■ What you will do
All of the records below should be retyped exactly, with no pictures included.

::: The input :::

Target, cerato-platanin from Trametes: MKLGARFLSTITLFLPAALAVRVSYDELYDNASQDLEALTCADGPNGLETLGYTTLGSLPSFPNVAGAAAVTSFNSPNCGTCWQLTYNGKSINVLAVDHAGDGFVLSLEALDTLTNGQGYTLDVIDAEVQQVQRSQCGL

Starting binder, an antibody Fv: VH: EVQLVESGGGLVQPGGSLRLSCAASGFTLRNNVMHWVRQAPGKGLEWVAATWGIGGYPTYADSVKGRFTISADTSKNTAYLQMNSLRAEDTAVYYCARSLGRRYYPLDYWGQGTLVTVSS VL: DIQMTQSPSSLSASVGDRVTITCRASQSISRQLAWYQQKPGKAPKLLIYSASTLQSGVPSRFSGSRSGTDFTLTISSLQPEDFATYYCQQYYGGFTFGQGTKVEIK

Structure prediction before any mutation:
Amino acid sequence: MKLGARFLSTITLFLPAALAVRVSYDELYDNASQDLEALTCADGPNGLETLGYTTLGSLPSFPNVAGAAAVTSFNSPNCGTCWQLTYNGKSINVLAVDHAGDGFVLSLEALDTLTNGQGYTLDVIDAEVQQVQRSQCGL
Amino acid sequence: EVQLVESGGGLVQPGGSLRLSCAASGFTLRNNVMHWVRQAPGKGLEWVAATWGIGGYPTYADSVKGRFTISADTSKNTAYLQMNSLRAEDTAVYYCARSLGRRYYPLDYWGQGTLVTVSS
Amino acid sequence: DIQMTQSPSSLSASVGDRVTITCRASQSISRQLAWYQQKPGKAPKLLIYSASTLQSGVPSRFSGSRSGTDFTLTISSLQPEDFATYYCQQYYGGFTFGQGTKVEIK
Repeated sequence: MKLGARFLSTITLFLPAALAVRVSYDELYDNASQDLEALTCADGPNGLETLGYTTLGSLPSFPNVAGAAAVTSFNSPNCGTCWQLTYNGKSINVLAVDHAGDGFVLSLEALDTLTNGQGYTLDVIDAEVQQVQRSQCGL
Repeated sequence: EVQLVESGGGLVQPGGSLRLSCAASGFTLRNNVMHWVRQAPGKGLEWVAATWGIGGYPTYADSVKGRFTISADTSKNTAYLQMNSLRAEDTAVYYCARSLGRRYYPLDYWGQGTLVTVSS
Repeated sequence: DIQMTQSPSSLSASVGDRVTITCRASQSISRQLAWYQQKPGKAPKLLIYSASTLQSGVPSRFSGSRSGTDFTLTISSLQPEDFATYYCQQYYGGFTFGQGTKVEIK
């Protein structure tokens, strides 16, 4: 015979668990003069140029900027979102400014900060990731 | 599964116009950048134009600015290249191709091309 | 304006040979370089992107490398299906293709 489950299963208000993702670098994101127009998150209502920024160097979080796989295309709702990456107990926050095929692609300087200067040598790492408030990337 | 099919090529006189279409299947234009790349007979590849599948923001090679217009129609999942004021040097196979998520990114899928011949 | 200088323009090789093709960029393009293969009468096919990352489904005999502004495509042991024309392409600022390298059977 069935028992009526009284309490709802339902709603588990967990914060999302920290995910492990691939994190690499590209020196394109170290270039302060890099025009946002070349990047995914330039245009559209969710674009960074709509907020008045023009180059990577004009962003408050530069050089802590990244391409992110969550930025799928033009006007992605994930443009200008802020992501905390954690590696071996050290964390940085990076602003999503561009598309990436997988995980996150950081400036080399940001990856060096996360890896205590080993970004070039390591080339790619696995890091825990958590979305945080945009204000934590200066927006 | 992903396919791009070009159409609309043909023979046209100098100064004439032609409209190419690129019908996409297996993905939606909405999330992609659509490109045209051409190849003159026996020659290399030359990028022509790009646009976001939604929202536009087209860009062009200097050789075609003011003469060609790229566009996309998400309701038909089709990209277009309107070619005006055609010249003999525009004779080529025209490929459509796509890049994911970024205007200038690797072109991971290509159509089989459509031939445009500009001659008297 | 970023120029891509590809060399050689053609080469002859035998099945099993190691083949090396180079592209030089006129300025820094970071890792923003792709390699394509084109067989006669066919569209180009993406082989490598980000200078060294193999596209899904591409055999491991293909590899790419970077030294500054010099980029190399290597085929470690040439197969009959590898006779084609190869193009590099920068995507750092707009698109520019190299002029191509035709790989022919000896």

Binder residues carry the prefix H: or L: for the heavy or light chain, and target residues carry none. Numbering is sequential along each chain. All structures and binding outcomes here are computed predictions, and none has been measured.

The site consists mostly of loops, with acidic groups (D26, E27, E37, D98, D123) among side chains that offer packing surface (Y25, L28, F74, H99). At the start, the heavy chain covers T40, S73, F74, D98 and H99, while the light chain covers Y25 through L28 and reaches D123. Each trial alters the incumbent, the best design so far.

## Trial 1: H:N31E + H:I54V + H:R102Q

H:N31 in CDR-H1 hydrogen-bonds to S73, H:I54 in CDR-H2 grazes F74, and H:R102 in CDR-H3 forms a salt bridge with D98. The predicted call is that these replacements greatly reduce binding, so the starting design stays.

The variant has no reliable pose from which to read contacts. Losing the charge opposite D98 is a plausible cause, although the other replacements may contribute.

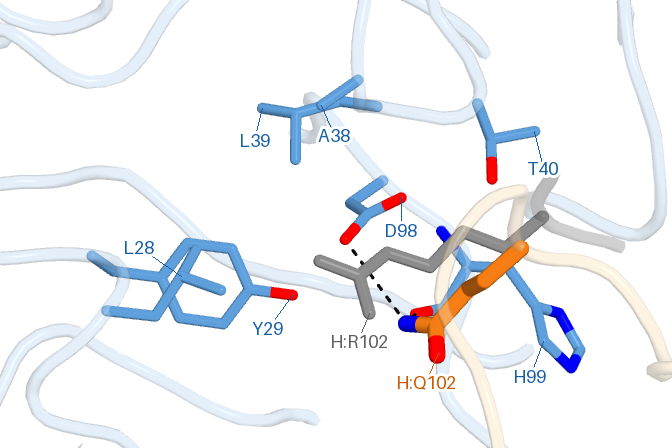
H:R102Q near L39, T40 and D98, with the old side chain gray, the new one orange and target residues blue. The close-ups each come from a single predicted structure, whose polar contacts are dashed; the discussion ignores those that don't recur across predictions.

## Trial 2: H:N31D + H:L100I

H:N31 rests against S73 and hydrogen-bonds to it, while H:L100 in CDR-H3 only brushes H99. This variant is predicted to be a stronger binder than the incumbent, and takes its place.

:::

■ Answer section
Target, cerato-platanin from Trametes: MKLGARFLSTITLFLPAALAVRVSYDELYDNASQDLEALTCADGPNGLETLGYTTLGSLPSFPNVAGAAAVTSFNSPNCGTCWQLTYNGKSINVLAVDHAGDGFVLSLEALDTLTNGQGYTLDVIDAEVQQVQRSQCGL

Starting binder, an antibody Fv: VH: EVQLVESGGGLVQPGGSLRLSCAASGFTLRNNVMHWVRQAPGKGLEWVAATWGIGGYPTYADSVKGRFTISADTSKNTAYLQMNSLRAEDTAVYYCARSLGRRYYPLDYWGQGTLVTVSS VL: DIQMTQSPSSLSASVGDRVTITCRASQSISRQLAWYQQKPGKAPKLLIYSASTLQSGVPSRFSGSRSGTDFTLTISSLQPEDFATYYCQQYYGGFTFGQGTKVEIK

Structure prediction before any mutation:
Amino acid sequence: MKLGARFLSTITLFLPAALAVRVSYDELYDNASQDLEALTCADGPNGLETLGYTTLGSLPSFPNVAGAAAVTSFNSPNCGTCWQLTYNGKSINVLAVDHAGDGFVLSLEALDTLTNGQGYTLDVIDAEVQQVQRSQCGL
Amino acid sequence: EVQLVESGGGLVQPGGSLRLSCAASGFTLRNNVMHWVRQAPGKGLEWVAATWGIGGYPTYADSVKGRFTISADTSKNTAYLQMNSLRAEDTAVYYCARSLGRRYYPLDYWGQGTLVTVSS
Amino acid sequence: DIQMTQSPSSLSASVGDRVTITCRASQSISRQLAWYQQKPGKAPKLLIYSASTLQSGVPSRFSGSRSGTDFTLTISSLQPEDFATYYCQQYYGGFTFGQGTKVEIK
Repeated sequence: MKLGARFLSTITLFLPAALAVRVSYDELYDNASQDLEALTCADGPNGLETLGYTTLGSLPSFPNVAGAAAVTSFNSPNCGTCWQLTYNGKSINVLAVDHAGDGFVLSLEALDTLTNGQGYTLDVIDAEVQQVQRSQCGL
Repeated sequence: EVQLVESGGGLVQPGGSLRLSCAASGFTLRNNVMHWVRQAPGKGLEWVAATWGIGGYPTYADSVKGRFTISADTSKNTAYLQMNSLRAEDTAVYYCARSLGRRYYPLDYWGQGTLVTVSS
Repeated sequence: DIQMTQSPSSLSASVGDRVTITCRASQSISRQLAWYQQKPGKAPKLLIYSASTLQSGVPSRFSGSRSGTDFTLTISSLQPEDFATYYCQQYYGGFTFGQGTKVEIK
């Protein structure tokens, strides 16, 4: 015979668990003069140029900027979102400014900060990731 | 599964116009950048134009600015290249191709091309 | 304006040979370089992107490398299906293709 489950299963208000993702670098994101127009998150209502920024160097979080796989295309709702990456107990926050095929692609300087200067040598790492408030990337 | 099919090529006189279409299947234009790349007979590849599948923001090679217009129609999942004021040097196979998520990114899928011949 | 200088323009090789093709960029393009293969009468096919990352489904005999502004495509042991024309392409600022390298059977 069935028992009526009284309490709802339902709603588990967990914060999302920290995910492990691939994190690499590209020196394109170290270039302060890099025009946002070349990047995914330039245009559209969710674009960074709509907020008045023009180059990577004009962003408050530069050089802590990244391409992110969550930025799928033009006007992605994930443009200008802020992501905390954690590696071996050290964390940085990076602003999503561009598309990436997988995980996150950081400036080399940001990856060096996360890896205590080993970004070039390591080339790619696995890091825990958590979305945080945009204000934590200066927006 | 992903396919791009070009159409609309043909023979046209100098100064004439032609409209190419690129019908996409297996993905939606909405999330992609659509490109045209051409190849003159026996020659290399030359990028022509790009646009976001939604929202536009087209860009062009200097050789075609003011003469060609790229566009996309998400309701038909089709990209277009309107070619005006055609010249003999525009004779080529025209490929459509796509890049994911970024205007200038690797072109991971290509159509089989459509031939445009500009001659008297 | 970023120029891509590809060399050689053609080469002859035998099945099993190691083949090396180079592209030089006129300025820094970071890792923003792709390699394509084109067989006669066919569209180009993406082989490598980000200078060294193999596209899904591409055999491991293909590899790419970077030294500054010099980029190399290597085929470690040439197969009959590898006779084609190869193009590099920068995507750092707009698109520019190299002029191509035709790989022919000896």

Binder residues carry the prefix H: or L: for the heavy or light chain, and target residues carry none. Numbering is sequential along each chain. All structures and binding outcomes here are computed predictions, and none has been measured.

The site consists mostly of loops, with acidic groups (D26, E27, E37, D98, D123) among side chains that offer packing surface (Y25, L28, F74, H99). At the start, the heavy chain covers T40, S73, F74, D98 and H99, while the light chain covers Y25 through L28 and reaches D123. Each trial alters the incumbent, the best design so far.

## Trial 1: H:N31E + H:I54V + H:R102Q

H:N31 in CDR-H1 hydrogen-bonds to S73, H:I54 in CDR-H2 grazes F74, and H:R102 in CDR-H3 forms a salt bridge with D98. The predicted call is that these replacements greatly reduce binding, so the starting design stays.

The variant has no reliable pose from which to read contacts. Losing the charge opposite D98 is a plausible cause, although the other replacements may contribute.

H:R102Q near L39, T40 and D98, with the old side chain gray, the new one orange and target residues blue. The close-ups each come from a single predicted structure, whose polar contacts are dashed; the discussion ignores those that don't recur across predictions.

## Trial 2: H:N31D + H:L100I

H:N31 rests against S73 and hydrogen-bonds to it, while H:L100 in CDR-H3 only brushes H99. This variant is predicted to be a stronger binder than the incumbent, and takes its place.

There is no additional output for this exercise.